**Work to complete**. Every line below from the one containing "## L11Y + F19H + E31Y + D51N" through the one containing "## L34M + L40F + E55R + F65D" must be transcribed exactly. Omit all lines outside that stretch.

(Material provided Opens)

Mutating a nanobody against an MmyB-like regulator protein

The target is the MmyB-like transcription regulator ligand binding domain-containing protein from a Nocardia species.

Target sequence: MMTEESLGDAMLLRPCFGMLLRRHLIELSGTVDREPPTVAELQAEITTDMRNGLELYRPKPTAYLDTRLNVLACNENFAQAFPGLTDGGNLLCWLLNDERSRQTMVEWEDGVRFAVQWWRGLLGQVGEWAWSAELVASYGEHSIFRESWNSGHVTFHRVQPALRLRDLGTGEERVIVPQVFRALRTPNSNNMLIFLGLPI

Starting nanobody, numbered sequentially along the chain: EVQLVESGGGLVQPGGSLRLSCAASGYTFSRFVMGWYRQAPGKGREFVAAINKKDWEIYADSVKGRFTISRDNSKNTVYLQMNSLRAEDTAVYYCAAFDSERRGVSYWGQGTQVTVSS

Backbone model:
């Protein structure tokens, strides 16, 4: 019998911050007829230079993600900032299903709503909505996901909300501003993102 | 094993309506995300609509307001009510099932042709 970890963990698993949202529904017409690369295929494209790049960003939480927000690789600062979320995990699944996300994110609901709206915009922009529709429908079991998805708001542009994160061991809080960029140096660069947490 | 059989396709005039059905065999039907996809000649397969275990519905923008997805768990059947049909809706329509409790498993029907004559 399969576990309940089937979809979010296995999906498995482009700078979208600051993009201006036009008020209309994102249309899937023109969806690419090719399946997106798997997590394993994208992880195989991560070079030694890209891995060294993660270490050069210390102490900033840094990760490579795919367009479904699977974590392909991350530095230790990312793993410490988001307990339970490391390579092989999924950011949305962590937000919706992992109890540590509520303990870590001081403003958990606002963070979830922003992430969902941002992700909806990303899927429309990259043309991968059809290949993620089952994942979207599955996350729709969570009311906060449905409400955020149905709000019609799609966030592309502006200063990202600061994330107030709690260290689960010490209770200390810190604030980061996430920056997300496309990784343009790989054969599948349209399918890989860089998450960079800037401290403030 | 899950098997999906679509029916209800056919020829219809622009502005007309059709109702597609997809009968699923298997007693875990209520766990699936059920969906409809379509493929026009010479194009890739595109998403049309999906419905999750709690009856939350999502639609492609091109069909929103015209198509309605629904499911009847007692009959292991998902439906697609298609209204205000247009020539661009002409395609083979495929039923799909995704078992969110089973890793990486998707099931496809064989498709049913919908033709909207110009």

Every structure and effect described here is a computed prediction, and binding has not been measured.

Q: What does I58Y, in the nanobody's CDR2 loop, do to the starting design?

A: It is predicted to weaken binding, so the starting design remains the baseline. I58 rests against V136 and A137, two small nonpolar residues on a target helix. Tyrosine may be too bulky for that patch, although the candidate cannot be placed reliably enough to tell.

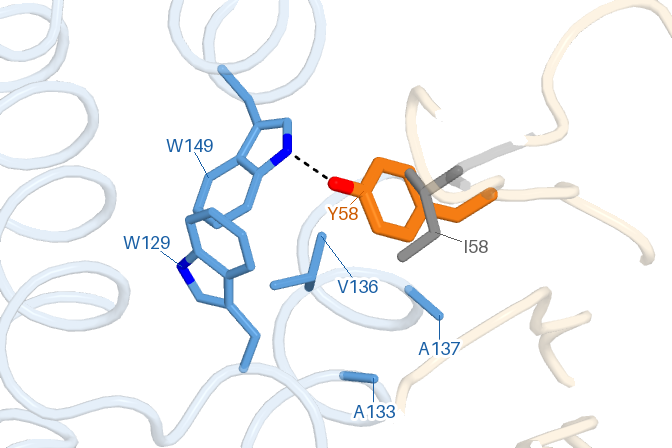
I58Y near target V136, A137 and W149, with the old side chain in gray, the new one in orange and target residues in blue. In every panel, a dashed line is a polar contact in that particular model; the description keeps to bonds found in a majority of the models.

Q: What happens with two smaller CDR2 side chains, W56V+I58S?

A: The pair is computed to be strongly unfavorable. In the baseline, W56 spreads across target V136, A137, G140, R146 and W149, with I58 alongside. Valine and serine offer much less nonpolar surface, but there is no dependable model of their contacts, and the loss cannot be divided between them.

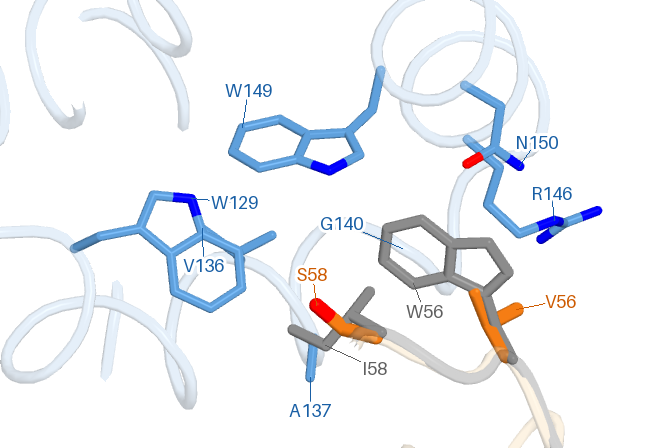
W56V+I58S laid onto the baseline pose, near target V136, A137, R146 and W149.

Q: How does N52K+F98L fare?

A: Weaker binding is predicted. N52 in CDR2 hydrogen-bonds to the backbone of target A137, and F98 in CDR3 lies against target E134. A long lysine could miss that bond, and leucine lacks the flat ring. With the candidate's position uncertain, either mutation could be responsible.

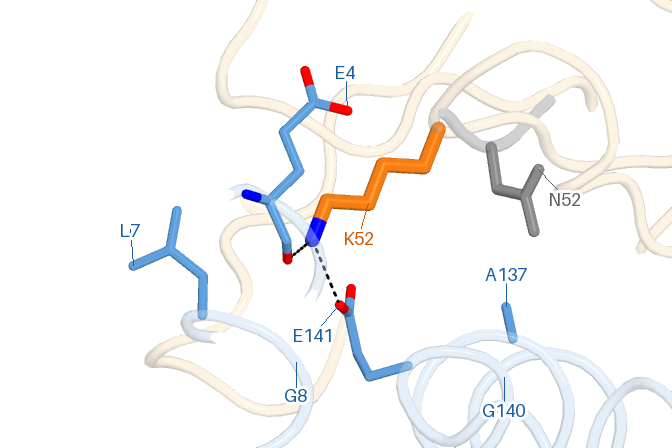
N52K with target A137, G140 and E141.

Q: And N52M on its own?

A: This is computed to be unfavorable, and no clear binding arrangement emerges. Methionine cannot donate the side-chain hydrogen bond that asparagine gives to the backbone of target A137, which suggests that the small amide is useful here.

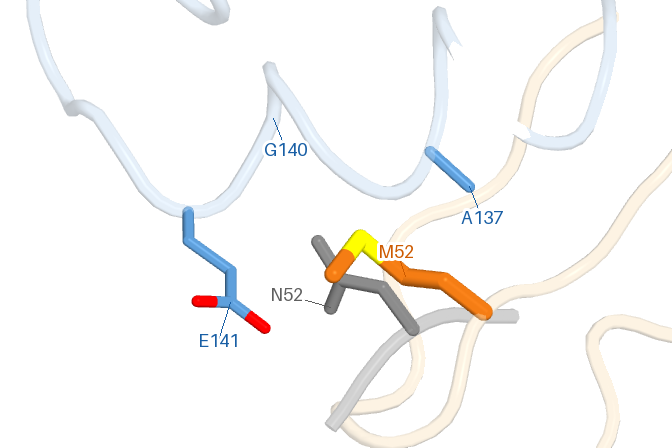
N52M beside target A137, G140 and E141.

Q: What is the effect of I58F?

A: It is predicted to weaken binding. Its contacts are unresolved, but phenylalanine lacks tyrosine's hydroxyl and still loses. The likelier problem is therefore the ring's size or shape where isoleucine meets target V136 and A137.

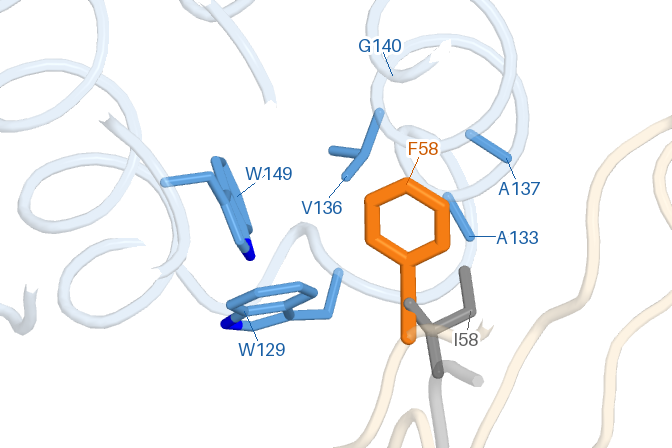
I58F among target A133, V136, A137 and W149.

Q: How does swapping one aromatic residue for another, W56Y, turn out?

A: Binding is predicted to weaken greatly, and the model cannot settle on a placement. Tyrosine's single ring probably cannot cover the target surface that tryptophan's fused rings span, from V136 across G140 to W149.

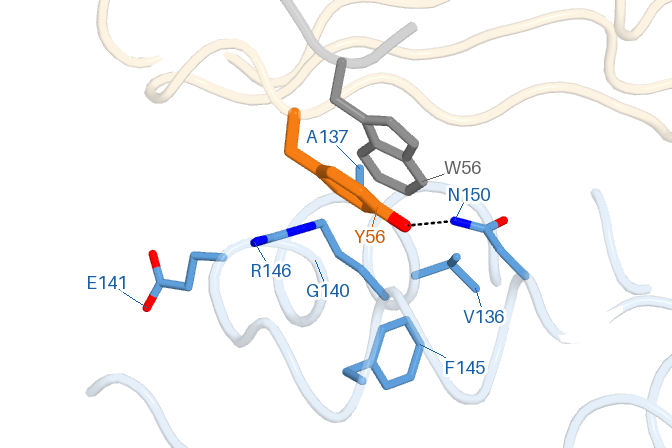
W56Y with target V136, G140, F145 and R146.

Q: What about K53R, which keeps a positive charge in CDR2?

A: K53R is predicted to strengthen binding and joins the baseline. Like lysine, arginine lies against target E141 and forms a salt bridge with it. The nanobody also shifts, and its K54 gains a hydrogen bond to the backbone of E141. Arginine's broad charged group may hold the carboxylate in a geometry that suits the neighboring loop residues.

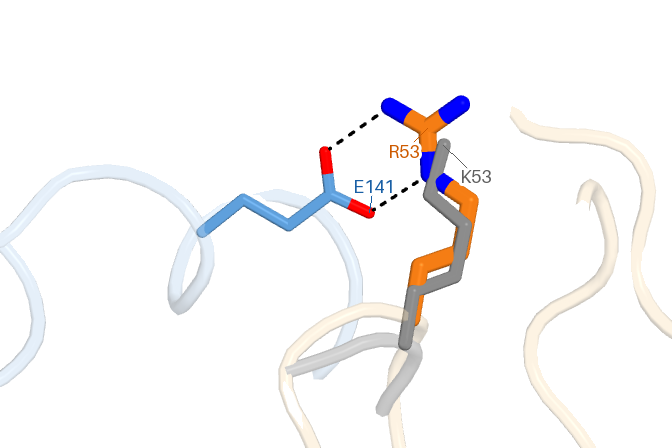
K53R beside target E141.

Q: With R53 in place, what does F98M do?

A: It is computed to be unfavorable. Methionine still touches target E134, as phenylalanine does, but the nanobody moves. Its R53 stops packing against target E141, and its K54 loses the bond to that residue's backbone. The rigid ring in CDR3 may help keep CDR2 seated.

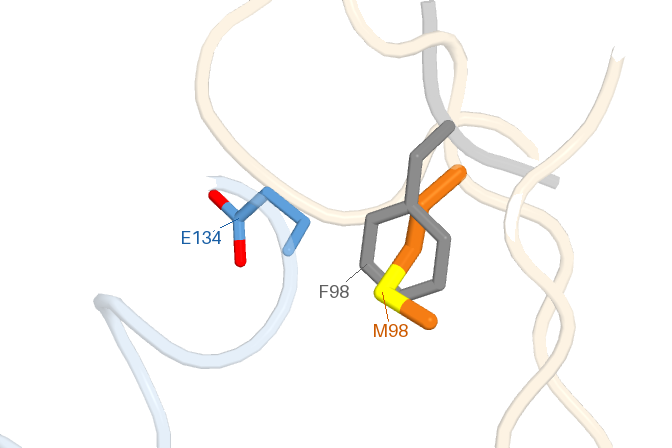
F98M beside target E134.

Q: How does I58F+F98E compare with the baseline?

(Material provided Closes)
(Material provided Opens)

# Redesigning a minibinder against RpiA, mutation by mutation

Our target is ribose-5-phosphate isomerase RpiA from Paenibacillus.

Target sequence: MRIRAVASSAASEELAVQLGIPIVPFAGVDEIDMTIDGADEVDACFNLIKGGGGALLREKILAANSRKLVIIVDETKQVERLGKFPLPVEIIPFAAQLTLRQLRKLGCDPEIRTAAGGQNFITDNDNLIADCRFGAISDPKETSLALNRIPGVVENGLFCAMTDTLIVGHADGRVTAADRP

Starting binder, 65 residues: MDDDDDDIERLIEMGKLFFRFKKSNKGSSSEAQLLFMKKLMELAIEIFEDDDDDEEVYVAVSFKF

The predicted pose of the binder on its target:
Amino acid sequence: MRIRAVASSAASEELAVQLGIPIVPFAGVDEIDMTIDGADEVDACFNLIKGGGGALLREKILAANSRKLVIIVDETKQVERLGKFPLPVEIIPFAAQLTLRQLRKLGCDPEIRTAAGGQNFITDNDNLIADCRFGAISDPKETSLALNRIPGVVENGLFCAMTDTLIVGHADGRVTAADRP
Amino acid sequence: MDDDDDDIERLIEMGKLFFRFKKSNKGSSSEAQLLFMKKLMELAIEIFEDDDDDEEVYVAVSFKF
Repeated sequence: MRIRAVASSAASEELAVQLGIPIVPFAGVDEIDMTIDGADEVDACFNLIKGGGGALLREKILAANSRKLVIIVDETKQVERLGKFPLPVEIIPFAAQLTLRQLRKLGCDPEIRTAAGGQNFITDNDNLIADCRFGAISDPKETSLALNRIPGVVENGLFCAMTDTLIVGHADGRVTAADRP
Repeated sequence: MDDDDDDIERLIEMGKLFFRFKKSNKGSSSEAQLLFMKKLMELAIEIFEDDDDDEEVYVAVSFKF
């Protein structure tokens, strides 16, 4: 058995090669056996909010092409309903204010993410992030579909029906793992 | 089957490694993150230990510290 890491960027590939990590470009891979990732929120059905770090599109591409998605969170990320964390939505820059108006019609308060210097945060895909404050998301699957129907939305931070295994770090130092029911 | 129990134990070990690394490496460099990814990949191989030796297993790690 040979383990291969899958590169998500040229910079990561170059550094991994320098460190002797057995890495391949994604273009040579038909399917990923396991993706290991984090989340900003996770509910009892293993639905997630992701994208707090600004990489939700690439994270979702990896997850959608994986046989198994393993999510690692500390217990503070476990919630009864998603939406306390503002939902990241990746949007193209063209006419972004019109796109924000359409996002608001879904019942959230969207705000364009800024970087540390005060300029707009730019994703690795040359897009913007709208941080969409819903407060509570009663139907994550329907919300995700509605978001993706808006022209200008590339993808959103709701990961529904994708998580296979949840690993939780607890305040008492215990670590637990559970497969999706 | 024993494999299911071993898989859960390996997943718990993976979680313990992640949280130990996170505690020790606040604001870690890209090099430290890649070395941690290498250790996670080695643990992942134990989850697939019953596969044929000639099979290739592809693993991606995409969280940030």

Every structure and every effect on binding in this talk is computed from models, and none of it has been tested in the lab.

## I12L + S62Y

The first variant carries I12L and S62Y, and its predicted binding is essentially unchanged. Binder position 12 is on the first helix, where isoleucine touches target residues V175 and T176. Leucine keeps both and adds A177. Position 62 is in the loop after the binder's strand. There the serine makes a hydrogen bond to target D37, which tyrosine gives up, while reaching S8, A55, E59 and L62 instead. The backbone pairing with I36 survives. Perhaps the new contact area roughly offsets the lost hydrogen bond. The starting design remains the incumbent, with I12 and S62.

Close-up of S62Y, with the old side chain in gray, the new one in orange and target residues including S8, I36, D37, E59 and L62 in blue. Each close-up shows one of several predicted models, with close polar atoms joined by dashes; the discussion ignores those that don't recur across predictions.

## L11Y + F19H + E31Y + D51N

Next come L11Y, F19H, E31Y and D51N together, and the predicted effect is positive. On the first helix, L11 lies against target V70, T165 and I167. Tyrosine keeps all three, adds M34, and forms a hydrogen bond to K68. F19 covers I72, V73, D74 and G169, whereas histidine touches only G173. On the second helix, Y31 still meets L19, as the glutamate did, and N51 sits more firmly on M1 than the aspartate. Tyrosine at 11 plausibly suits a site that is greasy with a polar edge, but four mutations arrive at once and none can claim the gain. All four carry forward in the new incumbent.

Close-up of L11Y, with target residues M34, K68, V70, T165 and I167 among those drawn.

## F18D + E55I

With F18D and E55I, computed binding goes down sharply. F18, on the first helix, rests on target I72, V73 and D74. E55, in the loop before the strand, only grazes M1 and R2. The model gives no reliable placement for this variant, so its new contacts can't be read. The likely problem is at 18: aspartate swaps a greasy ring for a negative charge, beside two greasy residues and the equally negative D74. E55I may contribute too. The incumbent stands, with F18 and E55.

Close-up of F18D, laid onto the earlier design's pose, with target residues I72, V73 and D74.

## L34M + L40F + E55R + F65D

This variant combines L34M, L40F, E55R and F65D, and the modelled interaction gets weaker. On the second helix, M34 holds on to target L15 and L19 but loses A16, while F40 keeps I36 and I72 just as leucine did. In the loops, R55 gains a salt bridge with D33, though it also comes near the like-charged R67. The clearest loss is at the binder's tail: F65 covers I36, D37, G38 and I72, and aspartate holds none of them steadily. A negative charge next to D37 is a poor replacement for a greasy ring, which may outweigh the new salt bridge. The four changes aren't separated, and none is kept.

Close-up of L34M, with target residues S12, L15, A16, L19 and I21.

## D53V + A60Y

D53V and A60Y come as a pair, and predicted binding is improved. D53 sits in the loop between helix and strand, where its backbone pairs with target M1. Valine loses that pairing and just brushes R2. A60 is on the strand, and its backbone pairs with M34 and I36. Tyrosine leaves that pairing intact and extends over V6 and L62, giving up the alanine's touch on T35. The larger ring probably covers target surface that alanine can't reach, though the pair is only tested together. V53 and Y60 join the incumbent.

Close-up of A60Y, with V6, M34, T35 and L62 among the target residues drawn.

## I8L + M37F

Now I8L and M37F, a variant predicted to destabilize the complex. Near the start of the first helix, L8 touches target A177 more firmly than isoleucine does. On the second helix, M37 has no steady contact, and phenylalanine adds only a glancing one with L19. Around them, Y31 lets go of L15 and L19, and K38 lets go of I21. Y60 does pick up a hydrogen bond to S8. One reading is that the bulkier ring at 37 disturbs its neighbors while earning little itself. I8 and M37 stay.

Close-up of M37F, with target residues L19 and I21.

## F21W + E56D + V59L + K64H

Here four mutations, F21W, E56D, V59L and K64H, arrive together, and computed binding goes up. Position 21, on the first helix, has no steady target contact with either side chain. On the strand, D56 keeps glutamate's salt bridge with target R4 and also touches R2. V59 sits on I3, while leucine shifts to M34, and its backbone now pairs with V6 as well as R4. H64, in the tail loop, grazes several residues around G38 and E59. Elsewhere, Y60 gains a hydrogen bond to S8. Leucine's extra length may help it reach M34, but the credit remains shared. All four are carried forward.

(Material provided Closes)

**Result below**.
## L11Y + F19H + E31Y + D51N

Next come L11Y, F19H, E31Y and D51N together, and the predicted effect is positive. On the first helix, L11 lies against target V70, T165 and I167. Tyrosine keeps all three, adds M34, and forms a hydrogen bond to K68. F19 covers I72, V73, D74 and G169, whereas histidine touches only G173. On the second helix, Y31 still meets L19, as the glutamate did, and N51 sits more firmly on M1 than the aspartate. Tyrosine at 11 plausibly suits a site that is greasy with a polar edge, but four mutations arrive at once and none can claim the gain. All four carry forward in the new incumbent.

Close-up of L11Y, with target residues M34, K68, V70, T165 and I167 among those drawn.

## F18D + E55I

With F18D and E55I, computed binding goes down sharply. F18, on the first helix, rests on target I72, V73 and D74. E55, in the loop before the strand, only grazes M1 and R2. The model gives no reliable placement for this variant, so its new contacts can't be read. The likely problem is at 18: aspartate swaps a greasy ring for a negative charge, beside two greasy residues and the equally negative D74. E55I may contribute too. The incumbent stands, with F18 and E55.

Close-up of F18D, laid onto the earlier design's pose, with target residues I72, V73 and D74.

## L34M + L40F + E55R + F65D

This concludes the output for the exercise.